═══ Given information

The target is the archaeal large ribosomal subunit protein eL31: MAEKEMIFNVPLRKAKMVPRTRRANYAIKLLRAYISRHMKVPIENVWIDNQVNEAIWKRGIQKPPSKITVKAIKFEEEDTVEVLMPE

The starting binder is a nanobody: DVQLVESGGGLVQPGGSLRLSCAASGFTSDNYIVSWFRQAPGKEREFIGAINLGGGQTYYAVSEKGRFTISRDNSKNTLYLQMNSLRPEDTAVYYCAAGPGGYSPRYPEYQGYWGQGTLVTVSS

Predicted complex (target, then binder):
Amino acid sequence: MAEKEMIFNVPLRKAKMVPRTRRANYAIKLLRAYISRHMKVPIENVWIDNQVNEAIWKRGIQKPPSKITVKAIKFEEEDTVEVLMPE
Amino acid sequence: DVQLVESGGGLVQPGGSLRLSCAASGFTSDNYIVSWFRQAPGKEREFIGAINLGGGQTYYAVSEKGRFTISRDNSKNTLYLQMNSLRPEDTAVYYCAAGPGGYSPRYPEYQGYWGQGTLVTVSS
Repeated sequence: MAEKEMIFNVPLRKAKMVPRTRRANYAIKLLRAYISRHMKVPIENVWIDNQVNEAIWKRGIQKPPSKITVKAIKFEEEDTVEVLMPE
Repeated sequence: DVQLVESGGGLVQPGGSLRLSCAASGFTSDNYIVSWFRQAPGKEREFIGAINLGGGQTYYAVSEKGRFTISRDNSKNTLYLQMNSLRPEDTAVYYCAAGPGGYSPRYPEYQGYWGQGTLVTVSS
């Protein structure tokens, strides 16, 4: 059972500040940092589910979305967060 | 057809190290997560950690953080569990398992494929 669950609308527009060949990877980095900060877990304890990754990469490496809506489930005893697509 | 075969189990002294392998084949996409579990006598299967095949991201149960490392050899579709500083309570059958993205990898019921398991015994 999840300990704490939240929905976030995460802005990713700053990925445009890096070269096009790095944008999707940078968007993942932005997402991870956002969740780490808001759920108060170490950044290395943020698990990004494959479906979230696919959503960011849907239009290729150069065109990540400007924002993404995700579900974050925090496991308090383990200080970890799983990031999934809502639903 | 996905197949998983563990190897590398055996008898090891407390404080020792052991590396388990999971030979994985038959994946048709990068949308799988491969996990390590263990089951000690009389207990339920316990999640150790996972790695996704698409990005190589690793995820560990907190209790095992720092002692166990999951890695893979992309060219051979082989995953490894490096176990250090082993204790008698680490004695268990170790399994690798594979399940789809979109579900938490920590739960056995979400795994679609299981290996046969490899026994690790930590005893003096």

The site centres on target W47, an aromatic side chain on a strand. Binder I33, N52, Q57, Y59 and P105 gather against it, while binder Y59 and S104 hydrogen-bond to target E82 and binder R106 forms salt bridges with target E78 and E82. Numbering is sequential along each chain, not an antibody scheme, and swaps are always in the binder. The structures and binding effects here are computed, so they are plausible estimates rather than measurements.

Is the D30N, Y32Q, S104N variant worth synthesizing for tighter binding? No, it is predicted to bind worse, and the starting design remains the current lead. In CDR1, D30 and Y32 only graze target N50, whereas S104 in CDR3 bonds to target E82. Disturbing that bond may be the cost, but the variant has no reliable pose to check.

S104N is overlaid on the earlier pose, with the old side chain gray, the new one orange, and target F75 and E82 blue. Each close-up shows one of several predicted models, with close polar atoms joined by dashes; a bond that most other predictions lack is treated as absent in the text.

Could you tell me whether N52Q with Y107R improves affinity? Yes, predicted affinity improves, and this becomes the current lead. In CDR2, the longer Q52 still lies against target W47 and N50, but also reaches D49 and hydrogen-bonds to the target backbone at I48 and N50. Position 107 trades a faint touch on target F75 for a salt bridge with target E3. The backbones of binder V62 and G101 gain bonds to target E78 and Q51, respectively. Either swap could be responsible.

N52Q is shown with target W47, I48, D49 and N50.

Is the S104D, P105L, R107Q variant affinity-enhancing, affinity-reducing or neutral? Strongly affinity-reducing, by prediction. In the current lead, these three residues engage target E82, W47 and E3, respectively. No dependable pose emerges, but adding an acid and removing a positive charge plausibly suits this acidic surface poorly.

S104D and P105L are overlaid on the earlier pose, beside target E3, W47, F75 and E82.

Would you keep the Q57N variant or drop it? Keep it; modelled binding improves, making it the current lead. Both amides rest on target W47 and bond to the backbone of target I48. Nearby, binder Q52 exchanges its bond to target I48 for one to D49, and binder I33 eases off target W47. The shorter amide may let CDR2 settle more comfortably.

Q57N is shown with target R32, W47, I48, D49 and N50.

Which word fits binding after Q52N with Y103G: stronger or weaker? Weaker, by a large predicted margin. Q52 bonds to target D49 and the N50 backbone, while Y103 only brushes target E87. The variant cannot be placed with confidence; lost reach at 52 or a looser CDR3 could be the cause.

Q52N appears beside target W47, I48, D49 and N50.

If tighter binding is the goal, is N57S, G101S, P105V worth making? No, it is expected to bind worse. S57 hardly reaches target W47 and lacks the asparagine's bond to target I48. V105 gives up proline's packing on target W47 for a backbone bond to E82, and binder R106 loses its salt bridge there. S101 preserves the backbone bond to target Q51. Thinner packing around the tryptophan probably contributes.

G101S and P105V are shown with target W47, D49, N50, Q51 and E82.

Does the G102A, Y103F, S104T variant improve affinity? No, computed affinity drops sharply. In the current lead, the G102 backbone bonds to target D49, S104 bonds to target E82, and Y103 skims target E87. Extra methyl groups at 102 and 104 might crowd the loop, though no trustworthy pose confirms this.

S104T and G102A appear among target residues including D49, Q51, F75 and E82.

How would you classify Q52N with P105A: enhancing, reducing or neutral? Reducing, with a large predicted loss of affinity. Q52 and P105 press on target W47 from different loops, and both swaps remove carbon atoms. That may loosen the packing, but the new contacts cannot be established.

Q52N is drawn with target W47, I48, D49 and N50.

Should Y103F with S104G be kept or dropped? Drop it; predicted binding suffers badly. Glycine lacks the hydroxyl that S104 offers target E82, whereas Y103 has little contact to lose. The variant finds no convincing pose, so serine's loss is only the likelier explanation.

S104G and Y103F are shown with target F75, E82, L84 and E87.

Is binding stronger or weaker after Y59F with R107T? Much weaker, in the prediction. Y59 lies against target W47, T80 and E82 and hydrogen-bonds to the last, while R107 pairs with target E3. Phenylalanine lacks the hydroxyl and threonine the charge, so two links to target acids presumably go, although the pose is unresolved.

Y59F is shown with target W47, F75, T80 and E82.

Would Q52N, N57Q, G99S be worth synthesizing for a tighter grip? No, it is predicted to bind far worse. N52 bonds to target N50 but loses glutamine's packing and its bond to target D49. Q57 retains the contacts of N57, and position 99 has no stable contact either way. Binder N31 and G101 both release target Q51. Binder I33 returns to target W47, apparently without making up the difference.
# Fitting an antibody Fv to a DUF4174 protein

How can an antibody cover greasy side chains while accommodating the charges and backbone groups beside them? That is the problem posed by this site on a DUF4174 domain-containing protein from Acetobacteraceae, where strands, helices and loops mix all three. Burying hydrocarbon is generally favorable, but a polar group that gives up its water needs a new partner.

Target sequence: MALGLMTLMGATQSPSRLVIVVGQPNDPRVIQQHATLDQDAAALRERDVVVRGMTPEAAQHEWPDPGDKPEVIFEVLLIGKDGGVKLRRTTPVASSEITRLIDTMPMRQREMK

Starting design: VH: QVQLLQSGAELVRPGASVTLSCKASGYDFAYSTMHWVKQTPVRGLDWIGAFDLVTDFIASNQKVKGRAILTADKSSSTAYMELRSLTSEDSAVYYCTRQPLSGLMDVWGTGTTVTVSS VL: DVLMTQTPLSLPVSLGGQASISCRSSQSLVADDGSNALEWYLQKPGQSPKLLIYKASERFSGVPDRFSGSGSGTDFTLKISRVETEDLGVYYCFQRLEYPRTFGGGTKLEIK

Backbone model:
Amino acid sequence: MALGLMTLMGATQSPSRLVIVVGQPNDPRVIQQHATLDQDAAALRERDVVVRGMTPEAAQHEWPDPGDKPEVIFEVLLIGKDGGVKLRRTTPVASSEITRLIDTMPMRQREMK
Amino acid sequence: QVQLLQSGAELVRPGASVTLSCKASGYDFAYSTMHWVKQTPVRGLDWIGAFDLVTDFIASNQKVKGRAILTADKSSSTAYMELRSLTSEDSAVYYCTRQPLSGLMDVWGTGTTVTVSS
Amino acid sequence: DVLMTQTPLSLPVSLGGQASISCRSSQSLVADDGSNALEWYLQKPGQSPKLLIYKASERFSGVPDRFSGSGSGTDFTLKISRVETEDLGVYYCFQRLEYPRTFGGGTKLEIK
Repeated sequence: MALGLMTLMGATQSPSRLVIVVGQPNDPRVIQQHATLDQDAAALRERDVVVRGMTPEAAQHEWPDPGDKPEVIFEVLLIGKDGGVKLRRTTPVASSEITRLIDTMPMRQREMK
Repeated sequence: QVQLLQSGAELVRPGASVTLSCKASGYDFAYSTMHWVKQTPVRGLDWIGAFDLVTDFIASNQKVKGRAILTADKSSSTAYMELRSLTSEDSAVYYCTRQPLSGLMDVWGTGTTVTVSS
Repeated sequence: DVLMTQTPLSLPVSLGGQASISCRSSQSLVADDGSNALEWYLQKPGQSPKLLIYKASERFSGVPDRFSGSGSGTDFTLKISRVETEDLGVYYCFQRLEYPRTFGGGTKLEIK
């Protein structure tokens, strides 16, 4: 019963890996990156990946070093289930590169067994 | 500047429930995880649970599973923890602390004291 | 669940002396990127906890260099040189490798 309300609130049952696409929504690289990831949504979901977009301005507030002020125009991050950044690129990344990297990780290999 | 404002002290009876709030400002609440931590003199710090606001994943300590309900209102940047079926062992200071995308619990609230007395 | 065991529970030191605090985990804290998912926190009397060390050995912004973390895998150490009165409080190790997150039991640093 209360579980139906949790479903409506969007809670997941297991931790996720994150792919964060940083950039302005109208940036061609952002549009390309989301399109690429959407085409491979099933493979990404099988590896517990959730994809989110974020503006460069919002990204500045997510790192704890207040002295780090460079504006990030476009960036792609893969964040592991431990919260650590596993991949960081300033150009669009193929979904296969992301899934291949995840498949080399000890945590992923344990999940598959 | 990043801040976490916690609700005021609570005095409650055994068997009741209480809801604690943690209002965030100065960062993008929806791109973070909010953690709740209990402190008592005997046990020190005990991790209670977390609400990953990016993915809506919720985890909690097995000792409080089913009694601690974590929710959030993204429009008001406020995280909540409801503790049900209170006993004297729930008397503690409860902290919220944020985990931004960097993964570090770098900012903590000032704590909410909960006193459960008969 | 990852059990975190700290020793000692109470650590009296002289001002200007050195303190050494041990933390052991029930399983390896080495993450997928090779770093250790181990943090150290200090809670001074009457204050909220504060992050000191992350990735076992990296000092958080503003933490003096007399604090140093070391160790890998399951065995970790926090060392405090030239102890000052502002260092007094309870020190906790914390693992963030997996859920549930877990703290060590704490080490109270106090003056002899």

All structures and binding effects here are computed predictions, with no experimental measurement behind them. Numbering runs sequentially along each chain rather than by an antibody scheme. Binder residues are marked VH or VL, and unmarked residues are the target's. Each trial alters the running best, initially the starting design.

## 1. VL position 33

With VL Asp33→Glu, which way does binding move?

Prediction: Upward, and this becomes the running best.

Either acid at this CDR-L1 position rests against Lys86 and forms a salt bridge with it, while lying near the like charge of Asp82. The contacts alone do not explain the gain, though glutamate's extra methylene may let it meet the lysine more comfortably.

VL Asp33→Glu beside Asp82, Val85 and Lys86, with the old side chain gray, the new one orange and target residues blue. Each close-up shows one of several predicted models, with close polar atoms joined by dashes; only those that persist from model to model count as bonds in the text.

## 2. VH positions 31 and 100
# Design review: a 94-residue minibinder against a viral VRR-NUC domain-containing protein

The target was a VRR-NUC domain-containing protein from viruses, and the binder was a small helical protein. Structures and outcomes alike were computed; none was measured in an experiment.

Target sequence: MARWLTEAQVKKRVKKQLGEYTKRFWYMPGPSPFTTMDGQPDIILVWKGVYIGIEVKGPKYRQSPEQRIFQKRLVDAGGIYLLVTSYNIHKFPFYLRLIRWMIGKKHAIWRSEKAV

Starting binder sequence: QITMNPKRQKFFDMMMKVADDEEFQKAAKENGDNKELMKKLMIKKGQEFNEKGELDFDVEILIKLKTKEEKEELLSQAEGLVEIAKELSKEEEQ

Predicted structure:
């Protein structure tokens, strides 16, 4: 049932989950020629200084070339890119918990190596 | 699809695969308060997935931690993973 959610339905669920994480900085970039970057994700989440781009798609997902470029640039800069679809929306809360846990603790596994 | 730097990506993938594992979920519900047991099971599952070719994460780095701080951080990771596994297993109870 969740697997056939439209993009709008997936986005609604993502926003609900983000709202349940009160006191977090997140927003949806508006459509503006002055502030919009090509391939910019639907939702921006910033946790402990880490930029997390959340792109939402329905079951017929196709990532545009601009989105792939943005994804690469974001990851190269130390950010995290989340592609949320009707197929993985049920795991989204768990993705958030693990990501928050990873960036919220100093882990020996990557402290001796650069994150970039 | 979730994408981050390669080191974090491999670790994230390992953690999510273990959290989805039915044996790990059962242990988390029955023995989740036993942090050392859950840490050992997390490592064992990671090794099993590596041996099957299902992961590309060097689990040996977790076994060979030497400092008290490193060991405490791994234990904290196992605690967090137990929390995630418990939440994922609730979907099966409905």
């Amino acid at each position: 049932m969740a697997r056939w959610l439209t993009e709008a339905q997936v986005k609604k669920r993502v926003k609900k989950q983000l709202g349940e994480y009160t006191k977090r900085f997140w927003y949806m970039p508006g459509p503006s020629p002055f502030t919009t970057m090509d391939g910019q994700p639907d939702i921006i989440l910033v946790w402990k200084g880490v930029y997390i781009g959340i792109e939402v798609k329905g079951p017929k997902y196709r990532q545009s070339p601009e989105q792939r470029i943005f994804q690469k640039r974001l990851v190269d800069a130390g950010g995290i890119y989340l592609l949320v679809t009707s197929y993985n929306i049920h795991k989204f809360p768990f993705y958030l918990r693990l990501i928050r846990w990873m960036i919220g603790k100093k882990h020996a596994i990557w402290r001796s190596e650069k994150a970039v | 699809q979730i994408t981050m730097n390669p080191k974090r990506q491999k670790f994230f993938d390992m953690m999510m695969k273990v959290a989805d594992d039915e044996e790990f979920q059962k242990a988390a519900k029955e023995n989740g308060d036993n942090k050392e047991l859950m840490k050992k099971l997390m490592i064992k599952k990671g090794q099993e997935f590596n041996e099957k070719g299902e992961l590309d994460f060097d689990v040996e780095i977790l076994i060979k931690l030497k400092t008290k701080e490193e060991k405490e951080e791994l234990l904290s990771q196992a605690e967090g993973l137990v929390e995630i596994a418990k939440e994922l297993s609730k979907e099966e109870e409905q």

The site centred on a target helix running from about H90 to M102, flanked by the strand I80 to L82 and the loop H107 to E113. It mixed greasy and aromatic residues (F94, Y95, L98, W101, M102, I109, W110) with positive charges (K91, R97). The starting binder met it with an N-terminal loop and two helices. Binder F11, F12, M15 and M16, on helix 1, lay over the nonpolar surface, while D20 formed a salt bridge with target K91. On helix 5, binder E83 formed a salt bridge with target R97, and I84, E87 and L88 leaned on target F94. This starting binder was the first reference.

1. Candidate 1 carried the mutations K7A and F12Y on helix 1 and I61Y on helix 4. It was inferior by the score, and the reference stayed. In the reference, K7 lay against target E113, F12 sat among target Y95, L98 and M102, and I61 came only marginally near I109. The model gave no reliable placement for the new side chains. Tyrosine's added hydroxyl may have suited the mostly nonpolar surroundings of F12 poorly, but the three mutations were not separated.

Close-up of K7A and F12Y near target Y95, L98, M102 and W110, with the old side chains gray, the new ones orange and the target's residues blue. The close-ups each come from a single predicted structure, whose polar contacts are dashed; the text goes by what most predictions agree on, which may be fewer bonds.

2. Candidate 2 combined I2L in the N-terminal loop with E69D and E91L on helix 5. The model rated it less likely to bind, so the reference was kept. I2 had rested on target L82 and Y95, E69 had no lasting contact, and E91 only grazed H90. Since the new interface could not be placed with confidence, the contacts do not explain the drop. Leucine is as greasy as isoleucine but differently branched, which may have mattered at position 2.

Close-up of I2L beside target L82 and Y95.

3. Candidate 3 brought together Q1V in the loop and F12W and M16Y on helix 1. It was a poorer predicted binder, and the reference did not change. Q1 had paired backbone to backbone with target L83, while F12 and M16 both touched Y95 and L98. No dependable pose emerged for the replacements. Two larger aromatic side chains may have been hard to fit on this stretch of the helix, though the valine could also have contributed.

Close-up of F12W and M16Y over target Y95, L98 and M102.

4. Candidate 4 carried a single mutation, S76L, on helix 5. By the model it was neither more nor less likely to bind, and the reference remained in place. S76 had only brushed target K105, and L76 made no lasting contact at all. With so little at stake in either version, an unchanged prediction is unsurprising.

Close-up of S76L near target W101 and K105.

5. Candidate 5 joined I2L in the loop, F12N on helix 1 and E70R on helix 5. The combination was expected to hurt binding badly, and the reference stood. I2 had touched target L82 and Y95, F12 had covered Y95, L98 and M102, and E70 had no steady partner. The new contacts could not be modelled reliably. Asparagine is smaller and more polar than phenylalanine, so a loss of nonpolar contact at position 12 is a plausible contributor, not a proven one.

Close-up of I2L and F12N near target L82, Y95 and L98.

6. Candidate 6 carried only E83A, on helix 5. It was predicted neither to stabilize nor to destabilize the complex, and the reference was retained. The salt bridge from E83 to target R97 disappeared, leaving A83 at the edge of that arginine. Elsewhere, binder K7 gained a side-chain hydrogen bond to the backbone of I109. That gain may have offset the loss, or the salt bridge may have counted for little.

══════

▶ Problem description
Everything from the line with "Y59F is shown" through the line with "# Fitting an antibody Fv to a DUF4174 protein" should be written out exactly as it appears above, end lines included, and nothing outside that range.

▶ Answer for this exercise
Y59F is shown with target W47, F75, T80 and E82.

Would Q52N, N57Q, G99S be worth synthesizing for a tighter grip? No, it is predicted to bind far worse. N52 bonds to target N50 but loses glutamine's packing and its bond to target D49. Q57 retains the contacts of N57, and position 99 has no stable contact either way. Binder N31 and G101 both release target Q51. Binder I33 returns to target W47, apparently without making up the difference.
# Fitting an antibody Fv to a DUF4174 protein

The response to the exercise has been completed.